In entering summary judgment in the city’s favor, McHaney stated “the mere existence of an entrance, and/or steps leading up to it, would provide a universal distraction exception to the open and obvious doctrine. Such an expansion of Illinois negligence law must only come from the legislature or a higher court.”

An appeals panel consisting of Justices Judy Cates, Thomas Welch and Bruce Stewart, however, reversed McHaney’s ruling in September and remanded the matter back to the circuit court, saying whether the city breached its duty of reasonable care to Bruns was a question of fact for a jury to decide.

McHaney, the panel’s opinion states, concluded that in order for the distraction exception to apply, “the City had to have created, contributed to, or was responsible in some way for the distraction which diverted plaintiff’s attention from the open and obvious condition, thereby charging the City with the reasonable foreseeability that an injury might occur.”

But, Cates wrote for the court in a six-page opinion in the case, “the key question is the foreseeability of the likelihood that an individual’s attention may be distracted from the open and obvious condition, not the creation of the distraction.”

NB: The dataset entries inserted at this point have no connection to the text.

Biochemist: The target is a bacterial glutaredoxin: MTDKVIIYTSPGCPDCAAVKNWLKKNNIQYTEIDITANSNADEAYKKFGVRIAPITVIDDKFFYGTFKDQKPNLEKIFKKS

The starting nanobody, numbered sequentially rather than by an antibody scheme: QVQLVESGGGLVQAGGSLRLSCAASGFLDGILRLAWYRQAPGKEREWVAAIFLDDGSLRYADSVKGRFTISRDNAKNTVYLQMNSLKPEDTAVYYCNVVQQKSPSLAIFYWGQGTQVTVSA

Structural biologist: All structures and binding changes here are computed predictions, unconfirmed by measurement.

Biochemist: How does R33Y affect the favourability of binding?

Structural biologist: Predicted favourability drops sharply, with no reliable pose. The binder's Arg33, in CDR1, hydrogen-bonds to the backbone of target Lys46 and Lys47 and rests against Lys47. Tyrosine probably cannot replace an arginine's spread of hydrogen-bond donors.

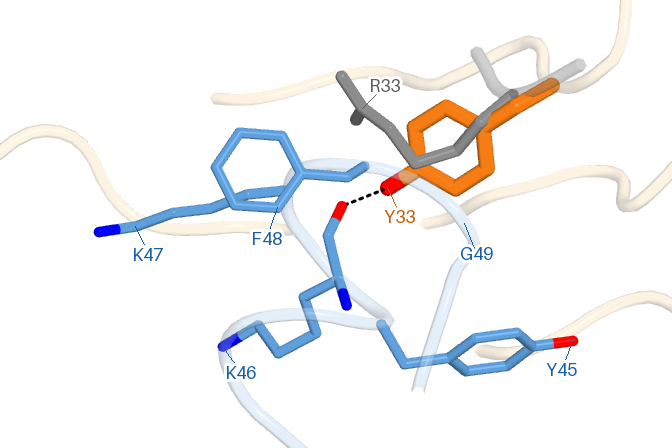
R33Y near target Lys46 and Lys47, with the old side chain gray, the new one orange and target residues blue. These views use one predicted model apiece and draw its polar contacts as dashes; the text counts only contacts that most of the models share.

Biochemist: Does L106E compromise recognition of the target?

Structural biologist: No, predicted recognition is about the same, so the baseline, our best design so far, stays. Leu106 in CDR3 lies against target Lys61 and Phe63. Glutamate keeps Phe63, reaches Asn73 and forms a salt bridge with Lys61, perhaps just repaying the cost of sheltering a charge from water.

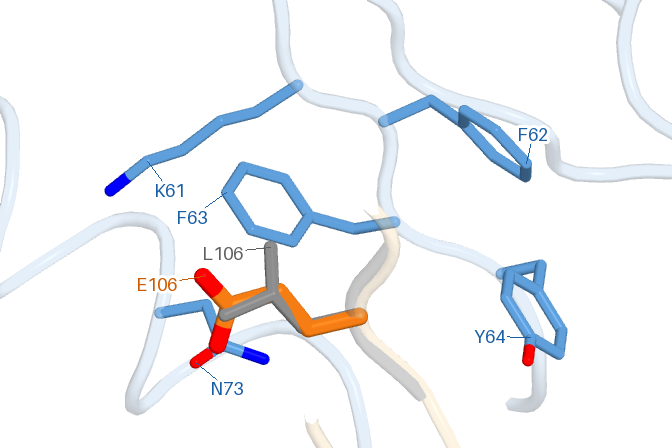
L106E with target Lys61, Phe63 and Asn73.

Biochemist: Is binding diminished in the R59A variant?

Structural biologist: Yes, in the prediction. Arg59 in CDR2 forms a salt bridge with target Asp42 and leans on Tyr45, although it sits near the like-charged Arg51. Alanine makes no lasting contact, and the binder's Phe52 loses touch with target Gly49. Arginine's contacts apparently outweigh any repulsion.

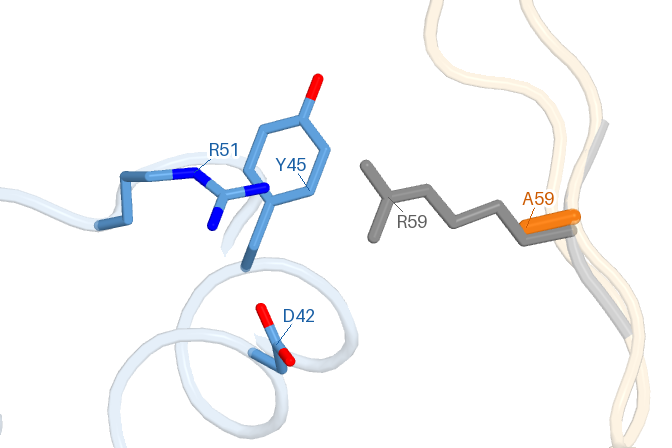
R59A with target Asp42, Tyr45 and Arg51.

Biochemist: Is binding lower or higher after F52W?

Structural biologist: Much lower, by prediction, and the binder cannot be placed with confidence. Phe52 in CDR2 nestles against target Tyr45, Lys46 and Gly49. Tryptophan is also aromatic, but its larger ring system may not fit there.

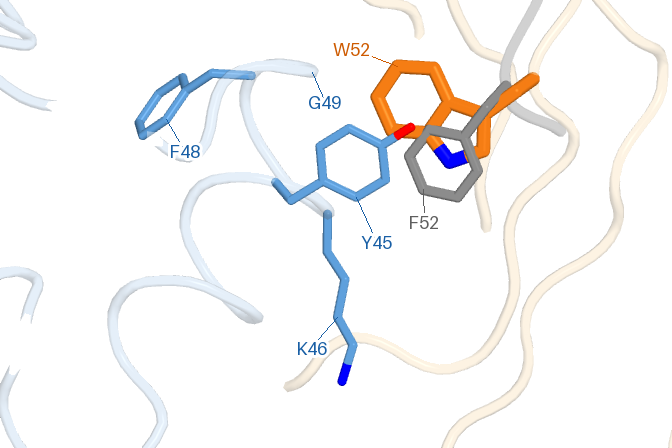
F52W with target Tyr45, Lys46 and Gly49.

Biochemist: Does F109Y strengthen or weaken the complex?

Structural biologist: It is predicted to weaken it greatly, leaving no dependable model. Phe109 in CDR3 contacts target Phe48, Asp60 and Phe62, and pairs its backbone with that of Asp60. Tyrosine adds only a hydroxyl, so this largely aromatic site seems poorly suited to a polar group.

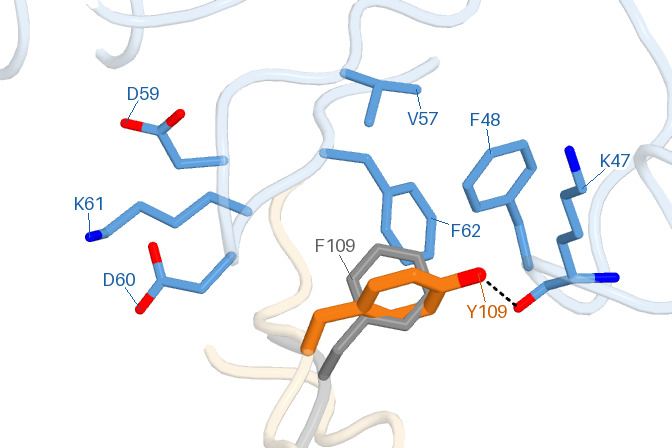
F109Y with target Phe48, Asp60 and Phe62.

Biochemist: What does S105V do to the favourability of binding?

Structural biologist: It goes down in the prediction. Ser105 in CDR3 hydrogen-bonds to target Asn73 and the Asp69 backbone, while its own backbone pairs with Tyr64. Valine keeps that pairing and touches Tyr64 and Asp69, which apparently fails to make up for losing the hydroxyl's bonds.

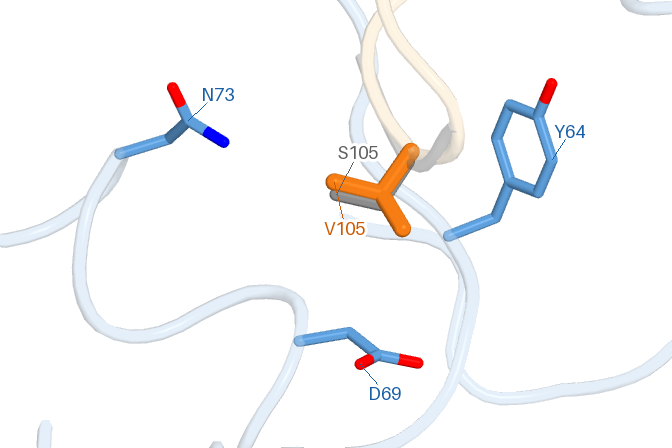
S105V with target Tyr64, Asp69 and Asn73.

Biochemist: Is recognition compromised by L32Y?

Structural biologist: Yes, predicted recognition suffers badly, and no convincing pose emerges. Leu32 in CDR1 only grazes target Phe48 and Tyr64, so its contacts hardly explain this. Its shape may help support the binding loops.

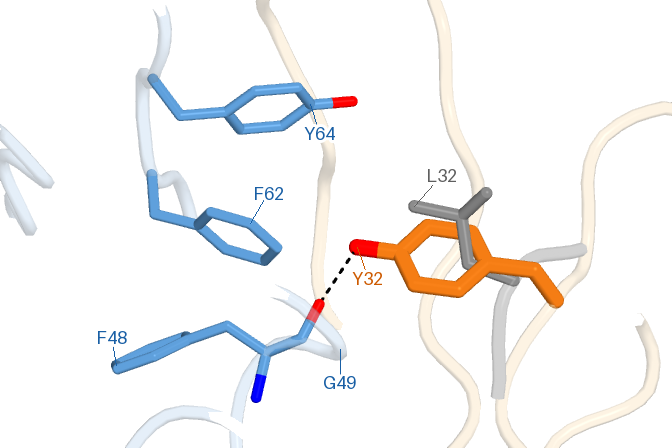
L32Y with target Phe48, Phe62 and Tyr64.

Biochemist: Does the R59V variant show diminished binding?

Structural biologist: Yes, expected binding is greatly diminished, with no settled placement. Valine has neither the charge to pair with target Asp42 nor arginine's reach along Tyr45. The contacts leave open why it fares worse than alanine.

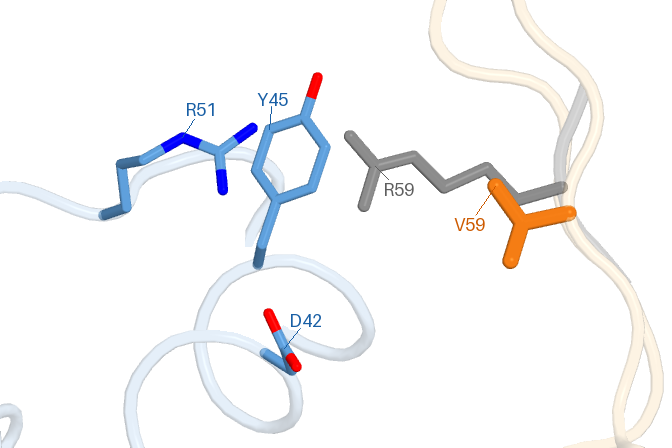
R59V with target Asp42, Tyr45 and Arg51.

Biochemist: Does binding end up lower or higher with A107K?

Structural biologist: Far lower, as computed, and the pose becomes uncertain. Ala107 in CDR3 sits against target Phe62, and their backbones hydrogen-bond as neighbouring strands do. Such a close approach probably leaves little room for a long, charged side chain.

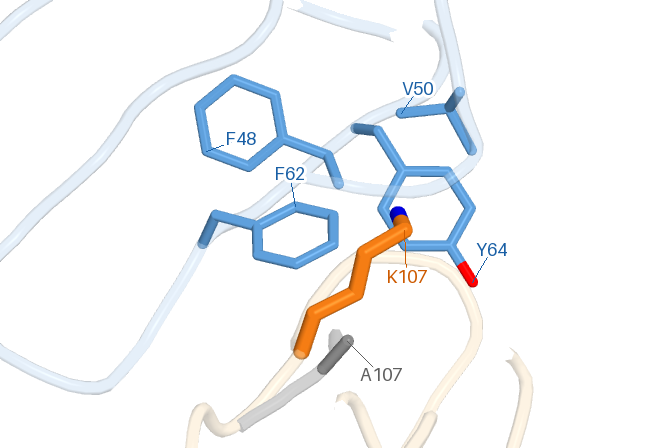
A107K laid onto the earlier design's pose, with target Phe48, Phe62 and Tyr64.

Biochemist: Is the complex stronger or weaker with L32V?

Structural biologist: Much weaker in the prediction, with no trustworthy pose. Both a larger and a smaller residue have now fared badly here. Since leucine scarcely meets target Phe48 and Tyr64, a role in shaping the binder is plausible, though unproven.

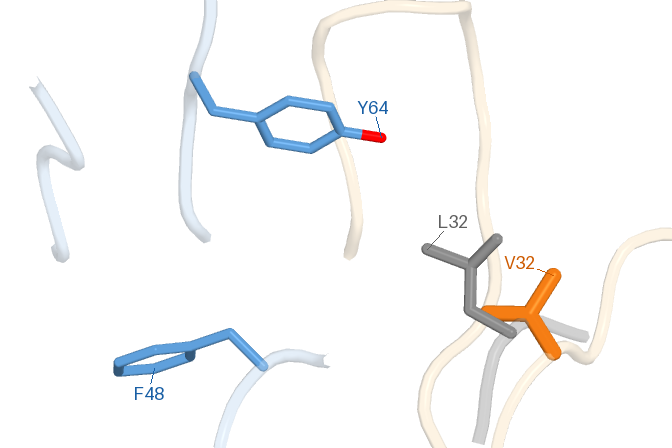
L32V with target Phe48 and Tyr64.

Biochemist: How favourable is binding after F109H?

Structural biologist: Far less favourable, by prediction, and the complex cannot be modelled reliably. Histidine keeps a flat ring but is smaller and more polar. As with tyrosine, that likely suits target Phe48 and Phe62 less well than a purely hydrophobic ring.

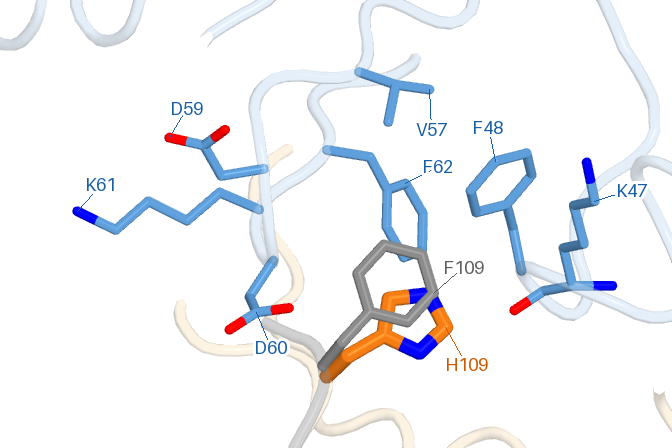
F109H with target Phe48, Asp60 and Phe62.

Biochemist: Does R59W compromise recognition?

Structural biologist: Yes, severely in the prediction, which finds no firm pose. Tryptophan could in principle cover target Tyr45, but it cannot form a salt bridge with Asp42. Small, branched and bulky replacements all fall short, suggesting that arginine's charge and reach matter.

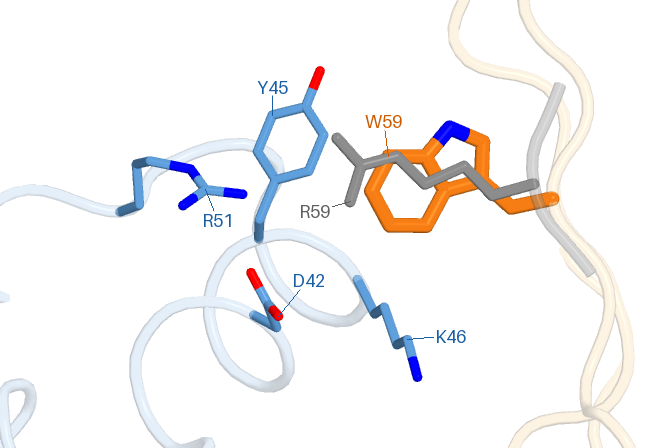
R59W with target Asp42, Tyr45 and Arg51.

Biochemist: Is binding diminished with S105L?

“The fact that this condition occurred over several years and that the City had knowledge of the danger does not allow the City to bury its head in the sand and ignore the real danger posed by the uneven sidewalk,” Cates wrote. “Moreover, it is not necessary for a defendant to foresee the precise nature of the distraction.”

Centralia attorney Daniel R. Price of Wham & Wham represented Bruns at the appellate court level, where Brian M. Funk of O’Halloran, Kosoff, Geitner & Cook in Northbrook represented the city.

The Supreme Court also agreed to hear arguments in the following civil matters:

  • State of Illinois ex rel. Joseph Pusateri v. The Peoples Gas Light and Coke Co., etc. (First District), a case in which the appellate court reversed the dismissal of the plaintiff’s complaint under the Whistleblower Reward and Protection Act. The panel held the plaintiff’s complaint alleging that People’s Gas falsified gas leak response reports could have led state regulators to approve a rate increase under false tenses states a cause of action under the act.

  • Steven A. Skaperdas et al., etc., v. Country Casualty Insurance Co. (Fourth District), a case in which the appeals panel reversed the lower court’s finding that the defendant didn’t owe a duty of care to the plaintiff in obtaining coverage because he was an agent, not a broker. The panel held there is no distinction between agents and brokers when it comes to duty of care in the Illinois Insurance Placement Liability Act.

  • Carolyn Bettis, v. Charles M. Marsaglia et al., etc. (Fourth District), a case in which the appellate court affirmed the dismissal of the plaintiff’s complaint seeking administrative review of an electoral board decision that sustained objections to petitions over a voter proposition.

  • Mary Slepicka, etc., v. The State of Illinois, etc., et al. (Fourth District), a case in which the appeals panel vacated the lower court ruling upholding the Department of Public Health’s approval to grant the involuntary transfer/discharge a nursing home resident and remanded with directions to transfer the matter to the Cook County Circuit Court.

In addition, the justices allowed petitions for leave to appeal in People v. Antonio Almond (First District); People v. Keith W. LeFlore (Second District); People v. Barbara J. Chenoweth (Fourth District) People v. Steven Castleberry (First District); and People v. Mary M. Holt (Second District).

It is unclear when the court will hear arguments in these cases. Its next term is in March.